Sculptures of ancient Roman Goddesses Ceres and Diana still adorn the entrance of the building. Ceres, Goddess of Agriculture, is seen carrying a cornucopia while Diana, Goddess of the Hunt, carries her signature bow and arrow, acting as symbols that represent agriculture and commerce respectively. In the late 19th and early 20th Centuries, agriculture formed the basis for much of the wealth at the time, while commerce was, and still is, a perpetual hunt for profits and advantage.
Unfortunately, The Gotham didn't survive past 1908 due to bankruptcy, partly because it could not acquire a liquor license as it was too close to The Fifth Avenue Presbyterian Church. In 1932, it was taken over by Metropolitan Life Insurance Company. Renovated in 1939, it continued to operate as a residential apartment hotel until 1978.
In 1979, the hotel was taken over by Swiss hotel owner Rene Hatt who initiated an epic $200 million renovation, that began a year later and was not completed until 1987. Under the design direction of Pierre Cardin, hotel re-opened briefly as Maxim’s de Paris. The renovation included the construction of the hotel’s iconic rooftop health club and pool, and as Hatt being an avid lover of discos and jazz, New York’s first ever public discotheque, L’interdit, in the basement.

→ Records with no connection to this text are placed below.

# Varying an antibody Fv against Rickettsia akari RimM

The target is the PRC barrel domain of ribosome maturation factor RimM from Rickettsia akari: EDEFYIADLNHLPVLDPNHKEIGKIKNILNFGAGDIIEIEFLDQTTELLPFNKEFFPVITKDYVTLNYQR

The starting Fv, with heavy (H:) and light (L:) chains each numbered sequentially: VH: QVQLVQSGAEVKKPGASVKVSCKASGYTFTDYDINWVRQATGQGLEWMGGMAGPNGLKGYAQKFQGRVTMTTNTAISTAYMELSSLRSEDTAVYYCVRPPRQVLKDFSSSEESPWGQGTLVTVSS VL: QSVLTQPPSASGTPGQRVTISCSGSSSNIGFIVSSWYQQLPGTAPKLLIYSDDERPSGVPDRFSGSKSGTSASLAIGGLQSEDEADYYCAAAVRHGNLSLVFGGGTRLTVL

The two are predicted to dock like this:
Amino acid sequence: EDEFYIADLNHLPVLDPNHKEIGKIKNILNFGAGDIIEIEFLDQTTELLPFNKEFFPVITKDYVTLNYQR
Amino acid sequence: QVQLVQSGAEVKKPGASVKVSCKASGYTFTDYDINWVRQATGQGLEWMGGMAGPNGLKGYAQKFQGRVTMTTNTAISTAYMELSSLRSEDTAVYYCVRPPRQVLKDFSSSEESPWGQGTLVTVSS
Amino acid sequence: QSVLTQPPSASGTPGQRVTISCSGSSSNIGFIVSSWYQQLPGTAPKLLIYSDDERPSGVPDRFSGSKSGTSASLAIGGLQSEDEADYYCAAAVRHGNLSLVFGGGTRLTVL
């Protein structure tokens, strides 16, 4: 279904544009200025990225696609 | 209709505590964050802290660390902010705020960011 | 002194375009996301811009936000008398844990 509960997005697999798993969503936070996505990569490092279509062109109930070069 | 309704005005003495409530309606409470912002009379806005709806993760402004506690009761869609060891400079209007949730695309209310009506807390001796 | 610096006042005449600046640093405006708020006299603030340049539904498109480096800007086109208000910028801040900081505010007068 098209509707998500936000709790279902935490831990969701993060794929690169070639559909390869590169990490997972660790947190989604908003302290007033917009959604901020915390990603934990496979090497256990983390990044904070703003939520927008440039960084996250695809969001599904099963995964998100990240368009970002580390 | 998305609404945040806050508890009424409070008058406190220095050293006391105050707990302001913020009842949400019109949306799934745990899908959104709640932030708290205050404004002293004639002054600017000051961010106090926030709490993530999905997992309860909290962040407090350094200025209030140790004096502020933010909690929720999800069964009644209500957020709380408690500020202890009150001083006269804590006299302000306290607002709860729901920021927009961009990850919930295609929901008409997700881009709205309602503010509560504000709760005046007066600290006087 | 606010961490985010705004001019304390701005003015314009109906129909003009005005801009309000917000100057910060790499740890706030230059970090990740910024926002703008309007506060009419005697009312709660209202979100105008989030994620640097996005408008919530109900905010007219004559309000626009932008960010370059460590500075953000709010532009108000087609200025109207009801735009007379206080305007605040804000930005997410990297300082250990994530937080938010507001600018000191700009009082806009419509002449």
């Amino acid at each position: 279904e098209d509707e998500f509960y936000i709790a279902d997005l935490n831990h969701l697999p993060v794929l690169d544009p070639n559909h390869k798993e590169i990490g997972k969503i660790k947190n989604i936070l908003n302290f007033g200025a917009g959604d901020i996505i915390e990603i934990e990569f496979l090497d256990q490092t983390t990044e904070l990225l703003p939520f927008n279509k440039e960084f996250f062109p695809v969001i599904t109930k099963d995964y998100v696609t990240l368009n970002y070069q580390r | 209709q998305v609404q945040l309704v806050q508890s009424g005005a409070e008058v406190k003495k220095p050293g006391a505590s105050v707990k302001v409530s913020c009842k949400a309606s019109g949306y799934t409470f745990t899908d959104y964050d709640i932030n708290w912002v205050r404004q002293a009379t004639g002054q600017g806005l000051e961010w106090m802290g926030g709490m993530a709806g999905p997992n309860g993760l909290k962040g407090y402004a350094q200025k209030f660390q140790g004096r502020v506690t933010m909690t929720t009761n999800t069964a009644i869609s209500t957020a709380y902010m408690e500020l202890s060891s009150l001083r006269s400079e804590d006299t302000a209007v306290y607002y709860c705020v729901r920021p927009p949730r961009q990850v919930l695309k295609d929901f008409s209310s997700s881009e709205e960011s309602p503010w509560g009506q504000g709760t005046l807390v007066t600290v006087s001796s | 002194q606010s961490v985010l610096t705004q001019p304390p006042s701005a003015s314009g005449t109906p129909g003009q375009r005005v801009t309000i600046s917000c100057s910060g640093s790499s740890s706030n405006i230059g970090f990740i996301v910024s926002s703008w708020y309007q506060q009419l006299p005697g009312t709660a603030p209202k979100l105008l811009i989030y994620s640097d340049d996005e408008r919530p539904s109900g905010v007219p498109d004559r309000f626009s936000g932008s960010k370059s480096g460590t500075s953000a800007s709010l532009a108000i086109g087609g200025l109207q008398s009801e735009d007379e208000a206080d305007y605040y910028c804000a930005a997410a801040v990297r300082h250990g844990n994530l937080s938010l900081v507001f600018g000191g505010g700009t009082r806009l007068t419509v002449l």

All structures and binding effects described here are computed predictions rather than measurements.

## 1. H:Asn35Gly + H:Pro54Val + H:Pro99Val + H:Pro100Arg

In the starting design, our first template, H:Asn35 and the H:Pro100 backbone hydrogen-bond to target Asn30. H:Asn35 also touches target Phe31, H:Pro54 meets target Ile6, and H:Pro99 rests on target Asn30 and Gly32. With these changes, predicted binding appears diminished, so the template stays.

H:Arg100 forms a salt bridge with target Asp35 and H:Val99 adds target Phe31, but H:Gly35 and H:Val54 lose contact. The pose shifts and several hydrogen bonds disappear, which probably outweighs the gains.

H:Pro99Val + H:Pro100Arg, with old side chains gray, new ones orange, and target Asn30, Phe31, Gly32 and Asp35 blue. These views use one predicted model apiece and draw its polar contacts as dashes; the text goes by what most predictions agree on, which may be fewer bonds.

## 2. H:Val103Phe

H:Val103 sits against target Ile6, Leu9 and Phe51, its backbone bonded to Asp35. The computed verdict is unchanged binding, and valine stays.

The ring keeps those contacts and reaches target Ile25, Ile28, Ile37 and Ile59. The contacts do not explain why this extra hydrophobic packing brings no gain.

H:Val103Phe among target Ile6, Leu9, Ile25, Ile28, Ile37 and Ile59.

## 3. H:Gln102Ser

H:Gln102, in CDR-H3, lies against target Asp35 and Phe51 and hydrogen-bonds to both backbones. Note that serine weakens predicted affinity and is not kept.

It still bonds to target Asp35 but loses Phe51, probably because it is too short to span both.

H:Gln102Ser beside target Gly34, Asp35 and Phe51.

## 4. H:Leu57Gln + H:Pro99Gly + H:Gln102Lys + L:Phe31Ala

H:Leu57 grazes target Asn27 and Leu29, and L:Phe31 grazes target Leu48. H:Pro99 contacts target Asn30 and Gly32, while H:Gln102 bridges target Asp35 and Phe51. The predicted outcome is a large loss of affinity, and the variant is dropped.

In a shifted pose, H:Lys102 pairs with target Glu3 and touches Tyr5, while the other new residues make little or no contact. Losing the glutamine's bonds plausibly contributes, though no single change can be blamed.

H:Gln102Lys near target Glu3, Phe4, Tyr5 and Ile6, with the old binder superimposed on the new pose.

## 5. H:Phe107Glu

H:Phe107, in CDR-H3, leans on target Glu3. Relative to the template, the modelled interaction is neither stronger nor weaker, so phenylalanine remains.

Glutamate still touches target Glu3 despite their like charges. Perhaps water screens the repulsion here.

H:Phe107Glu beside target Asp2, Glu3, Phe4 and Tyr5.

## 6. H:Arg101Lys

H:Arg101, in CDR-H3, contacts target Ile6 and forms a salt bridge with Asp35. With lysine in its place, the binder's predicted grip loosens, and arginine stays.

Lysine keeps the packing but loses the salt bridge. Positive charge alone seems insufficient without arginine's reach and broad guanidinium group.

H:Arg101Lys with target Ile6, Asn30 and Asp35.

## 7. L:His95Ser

The property was purchased by parent company, The Hongkong and Shanghai Hotels, Limited, and re-opened as the U.S. flagship of The Peninsula Hotels in October 1988. At the time, it was decided that many of the Art Nouveau features from Maxim’s would remain. Ten years later, a sweeping reconstruction project orchestrated by the architects Brennan, Beer, Gorman and the design firm of Hirsch Bedner Associates, updated The Peninsula New York’s ambiance, seamlessly merging contemporary fabrics, furnishings and technology with the many classical design elements already present in the hotel.
Even after countless dramatic renovations, hints of the original Gotham remain, including the heavily figured lobby ceiling and rear fire stairs, proving that old certainly does not always read as outdated. The Peninsula New York, still sitting proudly on Fifth Avenue, is without is without a doubt a New York landmark.